Para Bussinger, também não existem corredores logísticos de desenvolvimento, mas o aspecto central fica por conta da falta de governança para as hidrovias. “São regulações multifocais, imprevisíveis e com inexistência de compliance. Planejar é importante, mas executar e cumprir o que foi planejado pode dar o salto de qualidade que as hidrovias necessitam.”
O presidente do Instituto Brasil Logística, Clythio Backx van Buggenhout, faz um contraponto. Na opinião do executivo, as hidrovias estão se consolidando, e o país tem solucionado os gargalos enquanto as companhias operam. Mas ele também faz críticas. “Na Região Norte não temos nenhuma hidrovia, justamente por falta de infraestrutura. O que existe são apenas vias navegáveis”, define.

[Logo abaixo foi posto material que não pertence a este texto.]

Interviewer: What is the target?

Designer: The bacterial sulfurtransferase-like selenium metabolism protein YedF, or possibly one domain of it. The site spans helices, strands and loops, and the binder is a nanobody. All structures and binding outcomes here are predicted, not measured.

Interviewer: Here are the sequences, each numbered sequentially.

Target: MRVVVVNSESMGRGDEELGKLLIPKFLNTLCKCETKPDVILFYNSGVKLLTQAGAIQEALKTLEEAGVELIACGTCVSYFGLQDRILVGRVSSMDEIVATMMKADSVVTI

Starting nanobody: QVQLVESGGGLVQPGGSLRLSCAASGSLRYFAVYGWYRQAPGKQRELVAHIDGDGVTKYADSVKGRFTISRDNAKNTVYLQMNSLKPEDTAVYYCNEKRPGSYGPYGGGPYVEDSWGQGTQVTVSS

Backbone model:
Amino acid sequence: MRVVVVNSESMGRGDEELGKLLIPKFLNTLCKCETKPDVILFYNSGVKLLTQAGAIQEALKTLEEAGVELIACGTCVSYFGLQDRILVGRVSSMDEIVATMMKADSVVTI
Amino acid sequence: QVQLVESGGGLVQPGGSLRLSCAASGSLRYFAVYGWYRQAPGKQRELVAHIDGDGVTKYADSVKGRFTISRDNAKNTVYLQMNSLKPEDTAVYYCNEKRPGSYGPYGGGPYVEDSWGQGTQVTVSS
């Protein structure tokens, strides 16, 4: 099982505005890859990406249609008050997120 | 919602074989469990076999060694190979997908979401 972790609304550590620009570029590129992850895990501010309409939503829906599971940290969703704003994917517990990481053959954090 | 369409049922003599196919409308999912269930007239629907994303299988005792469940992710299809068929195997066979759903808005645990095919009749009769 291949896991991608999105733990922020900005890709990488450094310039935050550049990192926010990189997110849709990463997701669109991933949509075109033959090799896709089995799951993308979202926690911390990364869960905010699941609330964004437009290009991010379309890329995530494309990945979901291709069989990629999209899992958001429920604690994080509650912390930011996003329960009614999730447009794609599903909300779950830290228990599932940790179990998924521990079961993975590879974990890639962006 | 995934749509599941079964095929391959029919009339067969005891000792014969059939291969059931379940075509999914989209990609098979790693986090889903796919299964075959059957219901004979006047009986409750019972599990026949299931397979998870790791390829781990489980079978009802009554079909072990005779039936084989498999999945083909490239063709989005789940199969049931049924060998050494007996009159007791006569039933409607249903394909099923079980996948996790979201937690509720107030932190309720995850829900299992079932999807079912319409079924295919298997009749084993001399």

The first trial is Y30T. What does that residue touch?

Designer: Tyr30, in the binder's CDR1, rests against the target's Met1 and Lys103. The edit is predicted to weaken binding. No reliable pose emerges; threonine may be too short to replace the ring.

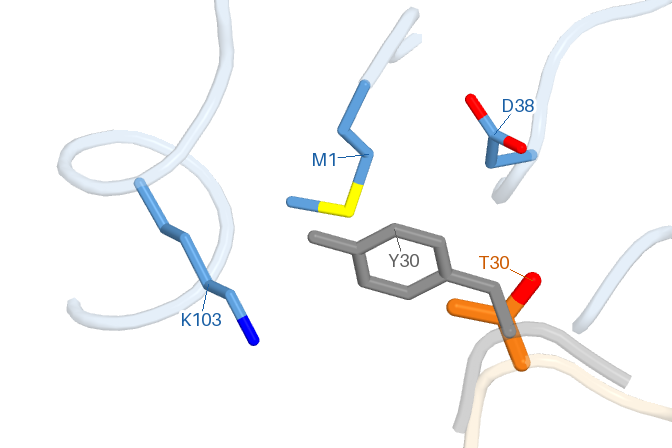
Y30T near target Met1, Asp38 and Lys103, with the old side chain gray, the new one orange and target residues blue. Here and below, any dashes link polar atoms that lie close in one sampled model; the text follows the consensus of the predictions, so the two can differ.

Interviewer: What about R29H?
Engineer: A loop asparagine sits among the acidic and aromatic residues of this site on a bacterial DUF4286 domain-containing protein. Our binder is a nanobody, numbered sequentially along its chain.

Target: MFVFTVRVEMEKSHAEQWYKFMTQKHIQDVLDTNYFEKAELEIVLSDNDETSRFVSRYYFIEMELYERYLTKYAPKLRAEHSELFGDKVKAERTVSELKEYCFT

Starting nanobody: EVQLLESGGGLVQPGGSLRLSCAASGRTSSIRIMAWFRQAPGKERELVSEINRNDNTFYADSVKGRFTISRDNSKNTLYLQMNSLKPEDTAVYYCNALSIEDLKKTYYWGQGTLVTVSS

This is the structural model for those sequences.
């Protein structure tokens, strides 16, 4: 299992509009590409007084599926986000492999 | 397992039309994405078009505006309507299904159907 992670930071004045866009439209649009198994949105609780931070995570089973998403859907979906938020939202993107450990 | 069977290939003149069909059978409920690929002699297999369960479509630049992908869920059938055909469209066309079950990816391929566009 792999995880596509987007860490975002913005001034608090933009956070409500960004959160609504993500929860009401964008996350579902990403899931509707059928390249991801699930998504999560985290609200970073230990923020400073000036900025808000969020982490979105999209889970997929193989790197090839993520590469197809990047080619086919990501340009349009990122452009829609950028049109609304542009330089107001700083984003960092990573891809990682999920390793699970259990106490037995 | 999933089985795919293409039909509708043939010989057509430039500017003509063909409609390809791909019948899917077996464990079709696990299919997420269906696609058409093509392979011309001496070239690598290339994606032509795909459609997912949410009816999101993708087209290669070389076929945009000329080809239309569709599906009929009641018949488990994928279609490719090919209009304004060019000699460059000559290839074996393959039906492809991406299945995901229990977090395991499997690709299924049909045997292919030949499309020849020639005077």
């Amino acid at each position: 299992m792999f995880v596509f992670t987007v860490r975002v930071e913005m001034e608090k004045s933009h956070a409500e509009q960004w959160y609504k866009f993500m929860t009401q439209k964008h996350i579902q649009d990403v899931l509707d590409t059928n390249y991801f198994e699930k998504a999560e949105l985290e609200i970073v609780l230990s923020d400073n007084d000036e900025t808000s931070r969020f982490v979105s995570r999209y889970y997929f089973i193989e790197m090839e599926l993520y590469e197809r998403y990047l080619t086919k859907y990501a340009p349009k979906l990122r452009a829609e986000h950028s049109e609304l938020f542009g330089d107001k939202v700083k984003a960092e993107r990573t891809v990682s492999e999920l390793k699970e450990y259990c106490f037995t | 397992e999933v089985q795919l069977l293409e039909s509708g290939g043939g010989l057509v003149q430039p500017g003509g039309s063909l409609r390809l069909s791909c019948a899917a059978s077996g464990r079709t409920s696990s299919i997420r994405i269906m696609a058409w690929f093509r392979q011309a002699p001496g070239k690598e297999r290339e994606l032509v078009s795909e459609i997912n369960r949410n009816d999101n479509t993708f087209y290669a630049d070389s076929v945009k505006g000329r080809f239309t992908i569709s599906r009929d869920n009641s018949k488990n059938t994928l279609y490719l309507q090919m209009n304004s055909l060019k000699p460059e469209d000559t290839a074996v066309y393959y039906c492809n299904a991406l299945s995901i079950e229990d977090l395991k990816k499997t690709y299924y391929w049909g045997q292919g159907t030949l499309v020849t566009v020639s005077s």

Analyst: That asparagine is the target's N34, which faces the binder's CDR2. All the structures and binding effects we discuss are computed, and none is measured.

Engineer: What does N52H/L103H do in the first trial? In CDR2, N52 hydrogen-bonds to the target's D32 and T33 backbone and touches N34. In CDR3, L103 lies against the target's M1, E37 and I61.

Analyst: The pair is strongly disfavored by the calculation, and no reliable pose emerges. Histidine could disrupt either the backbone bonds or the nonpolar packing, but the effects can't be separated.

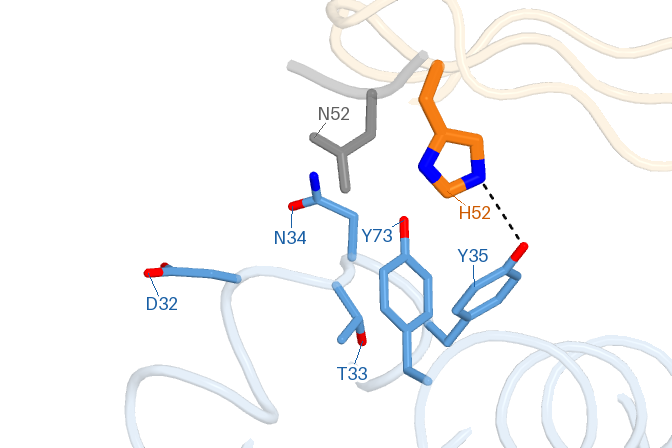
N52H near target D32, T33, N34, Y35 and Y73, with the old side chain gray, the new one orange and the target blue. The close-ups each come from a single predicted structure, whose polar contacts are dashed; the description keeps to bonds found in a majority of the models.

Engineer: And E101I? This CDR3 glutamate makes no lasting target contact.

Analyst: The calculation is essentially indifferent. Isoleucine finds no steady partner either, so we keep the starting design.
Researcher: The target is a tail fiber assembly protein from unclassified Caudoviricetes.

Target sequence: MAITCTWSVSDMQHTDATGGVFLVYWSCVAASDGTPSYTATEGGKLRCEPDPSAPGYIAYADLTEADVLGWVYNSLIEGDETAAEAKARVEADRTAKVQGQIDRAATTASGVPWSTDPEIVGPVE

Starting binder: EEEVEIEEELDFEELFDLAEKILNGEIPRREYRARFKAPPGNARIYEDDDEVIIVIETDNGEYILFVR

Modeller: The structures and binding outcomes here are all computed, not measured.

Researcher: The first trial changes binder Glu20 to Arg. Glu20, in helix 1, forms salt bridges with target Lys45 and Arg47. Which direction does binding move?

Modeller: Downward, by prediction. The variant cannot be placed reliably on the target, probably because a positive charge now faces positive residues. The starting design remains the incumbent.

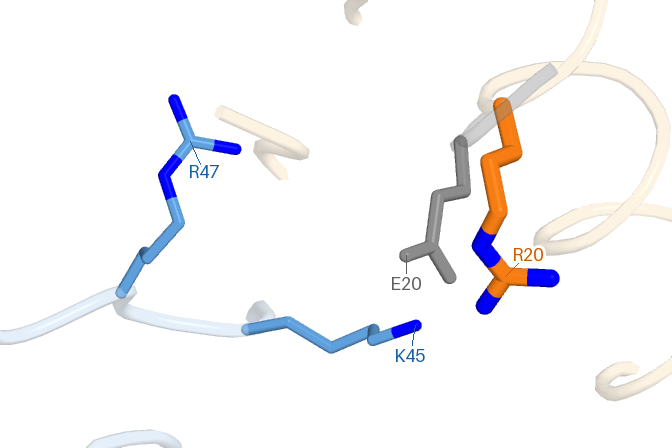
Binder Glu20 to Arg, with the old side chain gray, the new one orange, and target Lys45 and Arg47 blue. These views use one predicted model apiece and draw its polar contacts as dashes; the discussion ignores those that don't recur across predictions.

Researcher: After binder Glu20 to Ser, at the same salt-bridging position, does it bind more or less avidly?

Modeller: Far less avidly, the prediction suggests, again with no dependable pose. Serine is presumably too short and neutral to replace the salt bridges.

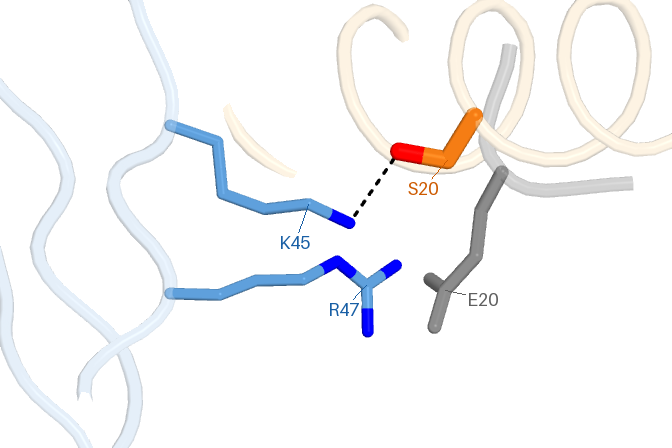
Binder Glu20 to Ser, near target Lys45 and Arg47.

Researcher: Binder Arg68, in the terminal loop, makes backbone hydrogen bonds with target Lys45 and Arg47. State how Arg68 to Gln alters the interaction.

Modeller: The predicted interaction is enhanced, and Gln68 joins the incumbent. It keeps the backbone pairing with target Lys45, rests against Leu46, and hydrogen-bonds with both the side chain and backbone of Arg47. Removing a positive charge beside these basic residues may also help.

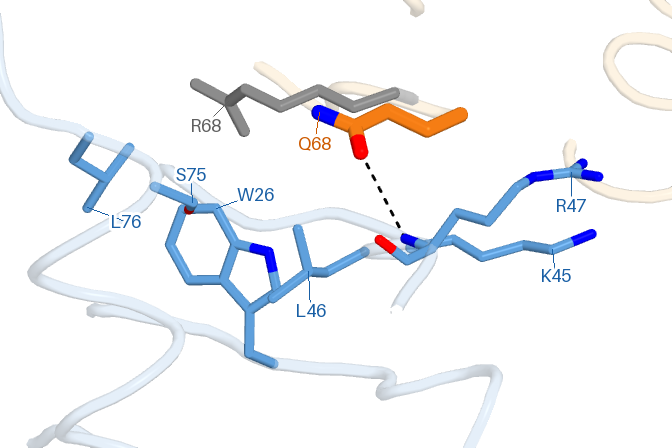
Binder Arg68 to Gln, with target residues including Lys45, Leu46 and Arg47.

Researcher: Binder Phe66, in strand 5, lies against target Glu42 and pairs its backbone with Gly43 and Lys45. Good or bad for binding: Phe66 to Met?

Pedro Victória Júnior, do Centro de Estudos Avançados em Navegação Interior (Ceani), afirma que falta uma visão integrada da logística. Ele também lembra que devem ser revisitados os modelos de investimento e concessões. “Há muitos anos só se discute ferrovia e rodovia e em detrimento das hidrovias. É preciso de alguma forma alterar essa lógica e a agenda hidroviária precisa constar nos projetos do governo, e não ficar em segundo plano, como sempre ficou”, sentencia.
Integração
Mas com todas essas questões, como estreitar as relações com os países vizinhos e fomentar a utilização das hidrovias na América do Sul? João Carlos Parkinson de Castro, do ministério das Relações Exteriores, ressalta que é necessário atualizar os marcos normativos que regulam o tráfego nas hidrovias. E o ministro lembra que as resoluções datam da década de 1970.
Segundo ele, entretanto, esse é não é um tema acolhido pelo governo peruano, por exemplo. Os governos equatoriano e colombiano, revela o ministro, receberam bem a ideia, enquanto que as tratativas com a Venezuela estão paralisadas. Já o arco norte não está sendo utilizado, com a integração junto ao Canal do Panamá não realizada devido a altas taxas.
Castro também destaca a importância do desenvolvimento da multimodalidade, com a concepção de um corredor hidroviário bioceânico, utilizando os modais rodoviário e hidroviário que são, na opinião do ministro, frentes complementares. “Devemos pensar a movimentação de cargas em escala continental”, enfatiza.
O presidente do Instituto de Relações Internacionais e Comércio Exterior (Irice), Rubens Barbosa, salienta que o sistema hidroviário brasileiro é fomentador da economia e estimula novas práticas quanto ao comércio exterior. De acordo com ele, para que esse cenário seja permanente e a integração com a América do Sul realmente ocorra, o Brasil deve se empenhar para que haja uma autoridade internacional na hidrovia e seja dado um tratamento político ao modal. “Isso trará segurança jurídica, gerando uma onda de investimentos”, afirma.